[Activity]:
Below are some records; copy each line in them that contains "sequences".

[Records shown]:
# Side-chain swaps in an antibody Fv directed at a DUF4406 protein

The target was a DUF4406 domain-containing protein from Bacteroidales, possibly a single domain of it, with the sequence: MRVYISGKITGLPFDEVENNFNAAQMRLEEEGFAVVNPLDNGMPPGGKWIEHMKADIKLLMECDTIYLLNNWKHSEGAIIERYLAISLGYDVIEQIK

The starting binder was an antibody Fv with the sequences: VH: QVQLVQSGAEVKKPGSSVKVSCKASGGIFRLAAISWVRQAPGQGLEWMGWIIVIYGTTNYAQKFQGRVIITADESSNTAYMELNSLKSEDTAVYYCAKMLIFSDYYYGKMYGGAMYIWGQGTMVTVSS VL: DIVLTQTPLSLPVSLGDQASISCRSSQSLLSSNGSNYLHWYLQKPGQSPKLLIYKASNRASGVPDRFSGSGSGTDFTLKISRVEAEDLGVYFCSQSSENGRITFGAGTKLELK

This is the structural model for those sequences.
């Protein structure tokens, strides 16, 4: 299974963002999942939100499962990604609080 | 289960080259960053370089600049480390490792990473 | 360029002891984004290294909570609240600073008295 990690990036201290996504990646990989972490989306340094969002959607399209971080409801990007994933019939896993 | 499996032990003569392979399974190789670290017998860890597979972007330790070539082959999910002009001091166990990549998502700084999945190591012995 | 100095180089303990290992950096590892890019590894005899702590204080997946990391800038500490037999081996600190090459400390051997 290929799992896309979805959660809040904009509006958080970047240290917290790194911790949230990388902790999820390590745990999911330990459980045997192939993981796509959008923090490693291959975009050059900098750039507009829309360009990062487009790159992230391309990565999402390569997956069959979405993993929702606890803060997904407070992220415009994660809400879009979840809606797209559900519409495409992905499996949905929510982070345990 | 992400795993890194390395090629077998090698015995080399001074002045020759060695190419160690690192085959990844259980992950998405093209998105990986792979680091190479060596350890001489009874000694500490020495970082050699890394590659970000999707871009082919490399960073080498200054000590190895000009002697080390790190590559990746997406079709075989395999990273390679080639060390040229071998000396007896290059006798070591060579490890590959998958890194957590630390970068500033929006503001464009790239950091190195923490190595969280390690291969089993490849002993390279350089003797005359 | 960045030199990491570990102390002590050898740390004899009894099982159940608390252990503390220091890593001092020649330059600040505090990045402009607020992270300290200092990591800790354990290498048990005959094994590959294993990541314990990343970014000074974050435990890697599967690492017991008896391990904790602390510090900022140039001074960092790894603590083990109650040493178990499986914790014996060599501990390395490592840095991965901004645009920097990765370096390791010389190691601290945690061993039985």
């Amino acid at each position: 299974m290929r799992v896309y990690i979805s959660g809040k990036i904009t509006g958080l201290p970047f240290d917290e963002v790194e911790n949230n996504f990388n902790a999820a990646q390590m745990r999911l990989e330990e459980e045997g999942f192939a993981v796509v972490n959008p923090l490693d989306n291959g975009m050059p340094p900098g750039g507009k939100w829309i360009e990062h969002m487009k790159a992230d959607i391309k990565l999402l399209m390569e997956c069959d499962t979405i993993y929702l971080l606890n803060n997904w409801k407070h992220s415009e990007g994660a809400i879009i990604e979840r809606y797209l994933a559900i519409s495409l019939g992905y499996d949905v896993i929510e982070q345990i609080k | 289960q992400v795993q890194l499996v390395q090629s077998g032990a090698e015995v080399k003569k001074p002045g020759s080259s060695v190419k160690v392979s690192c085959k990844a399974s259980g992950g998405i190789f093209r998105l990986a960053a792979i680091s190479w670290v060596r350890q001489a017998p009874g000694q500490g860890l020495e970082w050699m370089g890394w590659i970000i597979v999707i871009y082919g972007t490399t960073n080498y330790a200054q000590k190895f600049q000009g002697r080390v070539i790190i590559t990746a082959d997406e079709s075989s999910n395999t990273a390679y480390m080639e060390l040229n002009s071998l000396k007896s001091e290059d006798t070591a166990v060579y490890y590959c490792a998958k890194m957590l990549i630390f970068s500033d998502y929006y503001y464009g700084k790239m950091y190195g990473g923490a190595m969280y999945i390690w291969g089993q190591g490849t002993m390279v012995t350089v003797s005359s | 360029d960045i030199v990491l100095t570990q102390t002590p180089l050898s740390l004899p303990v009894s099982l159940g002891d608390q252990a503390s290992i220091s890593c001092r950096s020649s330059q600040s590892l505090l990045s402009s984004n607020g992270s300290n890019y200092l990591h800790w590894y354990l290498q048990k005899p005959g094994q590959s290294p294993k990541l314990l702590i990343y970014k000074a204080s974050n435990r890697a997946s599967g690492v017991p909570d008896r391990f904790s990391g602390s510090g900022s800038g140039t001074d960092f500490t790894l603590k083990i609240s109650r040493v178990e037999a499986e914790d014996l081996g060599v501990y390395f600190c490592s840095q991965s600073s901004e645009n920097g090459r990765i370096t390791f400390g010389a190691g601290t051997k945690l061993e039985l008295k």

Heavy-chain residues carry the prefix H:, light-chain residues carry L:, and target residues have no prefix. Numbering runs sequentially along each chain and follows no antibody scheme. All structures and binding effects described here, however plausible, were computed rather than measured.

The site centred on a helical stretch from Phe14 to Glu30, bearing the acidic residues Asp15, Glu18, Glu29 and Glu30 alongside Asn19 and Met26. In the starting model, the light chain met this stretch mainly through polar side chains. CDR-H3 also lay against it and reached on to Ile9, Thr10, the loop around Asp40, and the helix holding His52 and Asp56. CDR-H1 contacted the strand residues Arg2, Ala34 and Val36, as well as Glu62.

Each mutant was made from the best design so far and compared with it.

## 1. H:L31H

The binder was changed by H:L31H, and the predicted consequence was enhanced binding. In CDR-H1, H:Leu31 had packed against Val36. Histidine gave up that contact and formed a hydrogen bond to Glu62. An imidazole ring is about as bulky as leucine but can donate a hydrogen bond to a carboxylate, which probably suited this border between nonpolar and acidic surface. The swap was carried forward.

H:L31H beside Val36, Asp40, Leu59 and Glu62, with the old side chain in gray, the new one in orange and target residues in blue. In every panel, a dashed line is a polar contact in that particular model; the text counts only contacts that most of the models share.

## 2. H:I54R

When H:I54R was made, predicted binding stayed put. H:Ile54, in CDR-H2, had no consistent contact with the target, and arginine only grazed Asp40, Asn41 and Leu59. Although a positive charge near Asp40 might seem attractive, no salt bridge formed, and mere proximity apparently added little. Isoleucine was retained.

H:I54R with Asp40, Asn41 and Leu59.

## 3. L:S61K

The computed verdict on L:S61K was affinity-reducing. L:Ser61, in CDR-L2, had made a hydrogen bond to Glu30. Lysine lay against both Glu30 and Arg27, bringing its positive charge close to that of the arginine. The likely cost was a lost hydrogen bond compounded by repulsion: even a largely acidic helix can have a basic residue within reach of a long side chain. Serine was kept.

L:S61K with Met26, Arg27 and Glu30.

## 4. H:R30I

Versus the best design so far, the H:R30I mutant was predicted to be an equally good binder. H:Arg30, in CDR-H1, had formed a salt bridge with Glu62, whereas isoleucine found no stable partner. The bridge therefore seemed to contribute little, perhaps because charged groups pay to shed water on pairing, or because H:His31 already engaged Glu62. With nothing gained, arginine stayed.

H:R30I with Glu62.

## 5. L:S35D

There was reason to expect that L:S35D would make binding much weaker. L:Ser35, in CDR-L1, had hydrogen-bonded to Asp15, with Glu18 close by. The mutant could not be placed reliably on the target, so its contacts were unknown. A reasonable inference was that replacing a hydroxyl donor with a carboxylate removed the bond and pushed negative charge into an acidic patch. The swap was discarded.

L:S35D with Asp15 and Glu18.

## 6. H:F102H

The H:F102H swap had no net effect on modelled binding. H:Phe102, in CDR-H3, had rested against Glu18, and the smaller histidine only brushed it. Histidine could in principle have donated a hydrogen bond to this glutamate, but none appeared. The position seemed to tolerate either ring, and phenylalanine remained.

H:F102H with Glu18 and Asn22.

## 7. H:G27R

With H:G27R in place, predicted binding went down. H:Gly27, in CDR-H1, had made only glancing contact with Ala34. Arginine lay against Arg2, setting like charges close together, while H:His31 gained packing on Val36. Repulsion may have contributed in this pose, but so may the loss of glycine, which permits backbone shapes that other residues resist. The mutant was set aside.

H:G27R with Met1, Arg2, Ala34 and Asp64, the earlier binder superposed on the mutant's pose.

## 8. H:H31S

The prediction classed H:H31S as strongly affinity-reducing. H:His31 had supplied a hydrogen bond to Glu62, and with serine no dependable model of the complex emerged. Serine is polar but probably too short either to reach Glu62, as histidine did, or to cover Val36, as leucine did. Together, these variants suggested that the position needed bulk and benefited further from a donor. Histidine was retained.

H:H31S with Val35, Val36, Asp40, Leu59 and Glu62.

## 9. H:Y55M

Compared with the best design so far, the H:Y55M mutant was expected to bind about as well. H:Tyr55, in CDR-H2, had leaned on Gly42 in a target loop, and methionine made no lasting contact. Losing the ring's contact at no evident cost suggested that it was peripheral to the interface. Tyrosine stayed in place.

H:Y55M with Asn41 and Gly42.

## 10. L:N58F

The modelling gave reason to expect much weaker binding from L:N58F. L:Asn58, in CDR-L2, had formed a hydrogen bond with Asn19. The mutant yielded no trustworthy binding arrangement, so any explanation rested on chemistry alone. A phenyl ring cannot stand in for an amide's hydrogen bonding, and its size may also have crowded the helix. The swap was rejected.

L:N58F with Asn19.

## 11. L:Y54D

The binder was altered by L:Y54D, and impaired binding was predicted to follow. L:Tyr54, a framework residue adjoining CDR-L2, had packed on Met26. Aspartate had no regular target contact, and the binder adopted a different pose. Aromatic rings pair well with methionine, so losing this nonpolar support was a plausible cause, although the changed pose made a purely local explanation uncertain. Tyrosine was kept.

* * *

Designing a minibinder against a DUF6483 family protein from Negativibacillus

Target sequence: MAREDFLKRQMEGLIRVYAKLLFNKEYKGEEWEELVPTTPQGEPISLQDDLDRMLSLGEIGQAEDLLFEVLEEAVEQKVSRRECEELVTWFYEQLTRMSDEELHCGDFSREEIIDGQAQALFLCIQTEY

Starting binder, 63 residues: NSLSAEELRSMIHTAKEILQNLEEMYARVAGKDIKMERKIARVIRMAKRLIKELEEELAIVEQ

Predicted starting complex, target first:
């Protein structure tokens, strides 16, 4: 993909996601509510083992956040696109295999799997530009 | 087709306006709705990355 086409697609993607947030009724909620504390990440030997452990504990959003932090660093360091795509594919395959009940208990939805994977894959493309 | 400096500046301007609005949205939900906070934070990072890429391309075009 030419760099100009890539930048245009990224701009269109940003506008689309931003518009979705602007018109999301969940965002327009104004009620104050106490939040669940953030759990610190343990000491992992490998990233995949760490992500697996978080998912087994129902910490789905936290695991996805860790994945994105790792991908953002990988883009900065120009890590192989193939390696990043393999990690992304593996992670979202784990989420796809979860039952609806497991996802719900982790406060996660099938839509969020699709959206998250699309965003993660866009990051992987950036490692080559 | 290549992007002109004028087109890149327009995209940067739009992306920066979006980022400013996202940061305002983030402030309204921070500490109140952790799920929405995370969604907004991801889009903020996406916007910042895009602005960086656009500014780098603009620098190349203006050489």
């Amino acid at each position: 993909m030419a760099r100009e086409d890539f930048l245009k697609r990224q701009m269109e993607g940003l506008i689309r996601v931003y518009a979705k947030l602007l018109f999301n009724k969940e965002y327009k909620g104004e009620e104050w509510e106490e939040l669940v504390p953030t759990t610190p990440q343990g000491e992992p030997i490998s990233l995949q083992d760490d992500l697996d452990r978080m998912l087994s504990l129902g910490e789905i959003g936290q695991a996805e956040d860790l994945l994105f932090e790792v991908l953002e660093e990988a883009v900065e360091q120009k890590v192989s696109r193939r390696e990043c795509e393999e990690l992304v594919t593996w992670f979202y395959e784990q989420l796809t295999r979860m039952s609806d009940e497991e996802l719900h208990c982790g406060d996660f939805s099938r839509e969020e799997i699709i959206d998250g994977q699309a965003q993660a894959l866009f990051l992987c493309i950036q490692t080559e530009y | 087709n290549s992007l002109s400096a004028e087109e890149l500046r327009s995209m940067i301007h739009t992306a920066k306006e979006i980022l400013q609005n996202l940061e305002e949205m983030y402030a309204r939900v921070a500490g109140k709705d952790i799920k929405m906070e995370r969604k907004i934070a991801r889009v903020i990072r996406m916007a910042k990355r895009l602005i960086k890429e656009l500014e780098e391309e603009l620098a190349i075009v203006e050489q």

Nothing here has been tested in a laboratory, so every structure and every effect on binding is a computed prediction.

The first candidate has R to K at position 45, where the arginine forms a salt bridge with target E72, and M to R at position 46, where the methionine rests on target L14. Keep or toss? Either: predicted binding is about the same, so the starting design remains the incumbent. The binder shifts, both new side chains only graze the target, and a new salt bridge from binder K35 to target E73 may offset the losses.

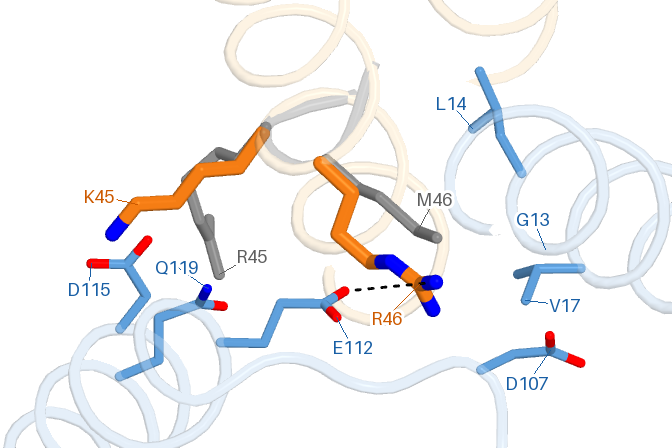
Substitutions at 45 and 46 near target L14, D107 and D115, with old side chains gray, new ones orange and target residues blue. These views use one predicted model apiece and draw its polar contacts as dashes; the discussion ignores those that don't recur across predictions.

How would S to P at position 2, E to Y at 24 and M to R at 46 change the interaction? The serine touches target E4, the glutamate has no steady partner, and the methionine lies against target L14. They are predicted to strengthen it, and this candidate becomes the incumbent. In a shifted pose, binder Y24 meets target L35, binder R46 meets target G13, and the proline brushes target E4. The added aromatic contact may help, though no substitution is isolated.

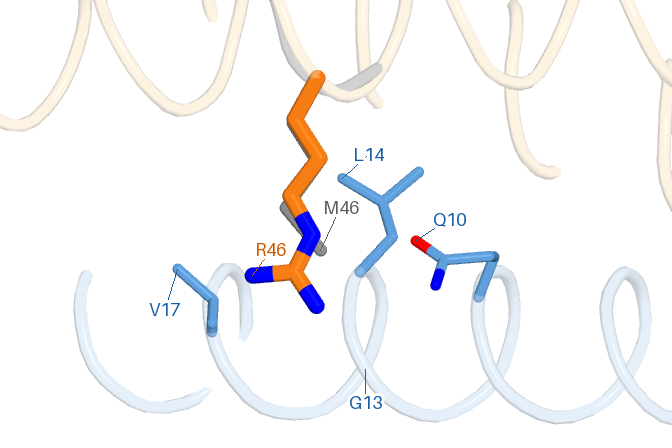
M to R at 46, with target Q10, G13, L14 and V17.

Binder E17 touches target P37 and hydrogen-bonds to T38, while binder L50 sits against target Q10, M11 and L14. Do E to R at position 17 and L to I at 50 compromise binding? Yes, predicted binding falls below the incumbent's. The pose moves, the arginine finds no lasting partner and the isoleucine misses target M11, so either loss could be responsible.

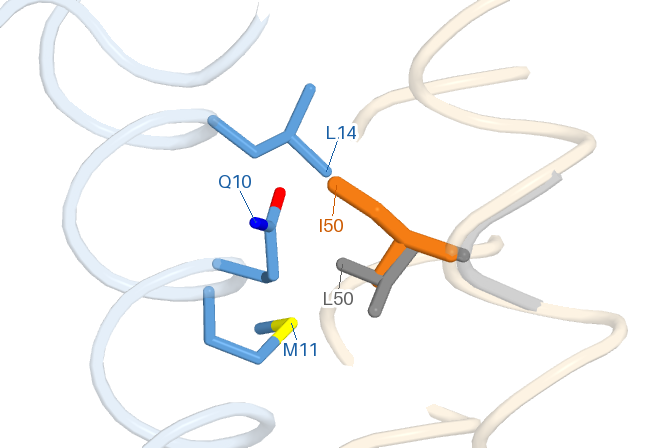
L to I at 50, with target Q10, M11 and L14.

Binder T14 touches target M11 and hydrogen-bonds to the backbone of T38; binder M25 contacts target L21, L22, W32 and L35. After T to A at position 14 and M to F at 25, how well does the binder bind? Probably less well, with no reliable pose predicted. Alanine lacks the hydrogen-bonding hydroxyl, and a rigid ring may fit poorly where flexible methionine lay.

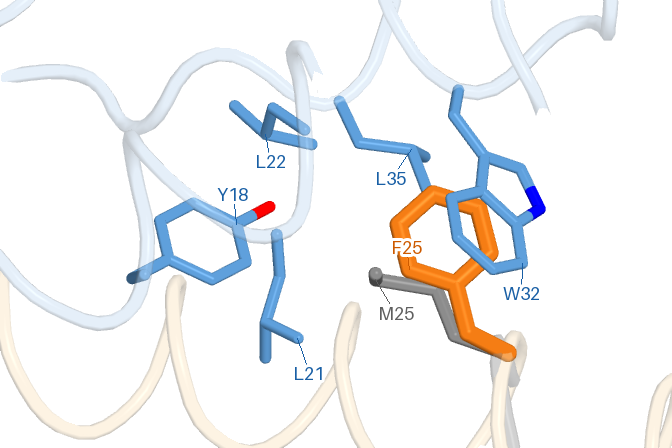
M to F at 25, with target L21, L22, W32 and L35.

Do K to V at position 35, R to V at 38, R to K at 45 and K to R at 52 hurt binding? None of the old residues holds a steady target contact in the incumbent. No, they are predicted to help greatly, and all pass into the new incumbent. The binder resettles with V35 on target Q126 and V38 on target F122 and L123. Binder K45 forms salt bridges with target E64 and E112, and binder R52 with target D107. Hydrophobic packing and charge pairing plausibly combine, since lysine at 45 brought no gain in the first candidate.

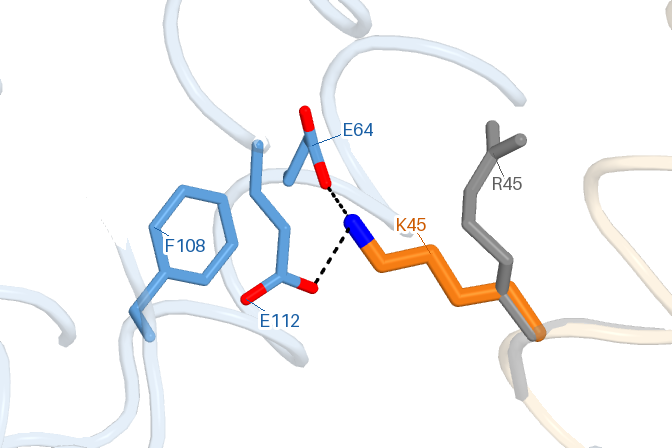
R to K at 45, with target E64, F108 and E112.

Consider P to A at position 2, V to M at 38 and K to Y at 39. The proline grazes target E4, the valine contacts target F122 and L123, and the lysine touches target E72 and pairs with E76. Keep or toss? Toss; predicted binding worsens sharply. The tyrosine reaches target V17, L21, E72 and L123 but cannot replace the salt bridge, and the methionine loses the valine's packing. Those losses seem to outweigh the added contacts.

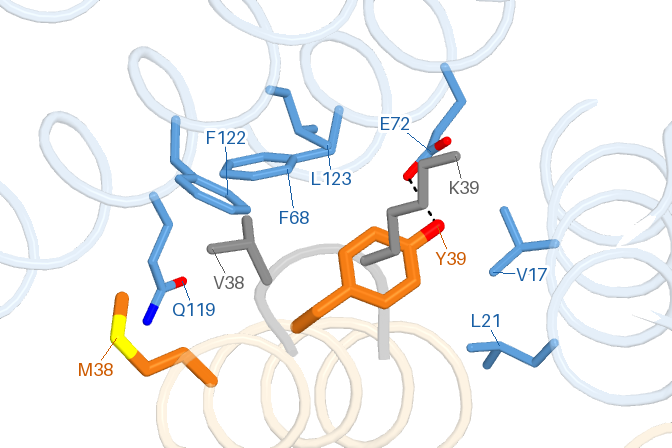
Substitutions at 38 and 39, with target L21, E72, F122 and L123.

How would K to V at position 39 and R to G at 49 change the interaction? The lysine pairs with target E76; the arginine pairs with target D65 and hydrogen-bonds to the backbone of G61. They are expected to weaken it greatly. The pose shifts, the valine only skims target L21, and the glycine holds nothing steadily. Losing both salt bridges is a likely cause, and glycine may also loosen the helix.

[Exercise output]:
The starting binder was an antibody Fv with the sequences: VH: QVQLVQSGAEVKKPGSSVKVSCKASGGIFRLAAISWVRQAPGQGLEWMGWIIVIYGTTNYAQKFQGRVIITADESSNTAYMELNSLKSEDTAVYYCAKMLIFSDYYYGKMYGGAMYIWGQGTMVTVSS VL: DIVLTQTPLSLPVSLGDQASISCRSSQSLLSSNGSNYLHWYLQKPGQSPKLLIYKASNRASGVPDRFSGSGSGTDFTLKISRVEAEDLGVYFCSQSSENGRITFGAGTKLELK
This is the structural model for those sequences.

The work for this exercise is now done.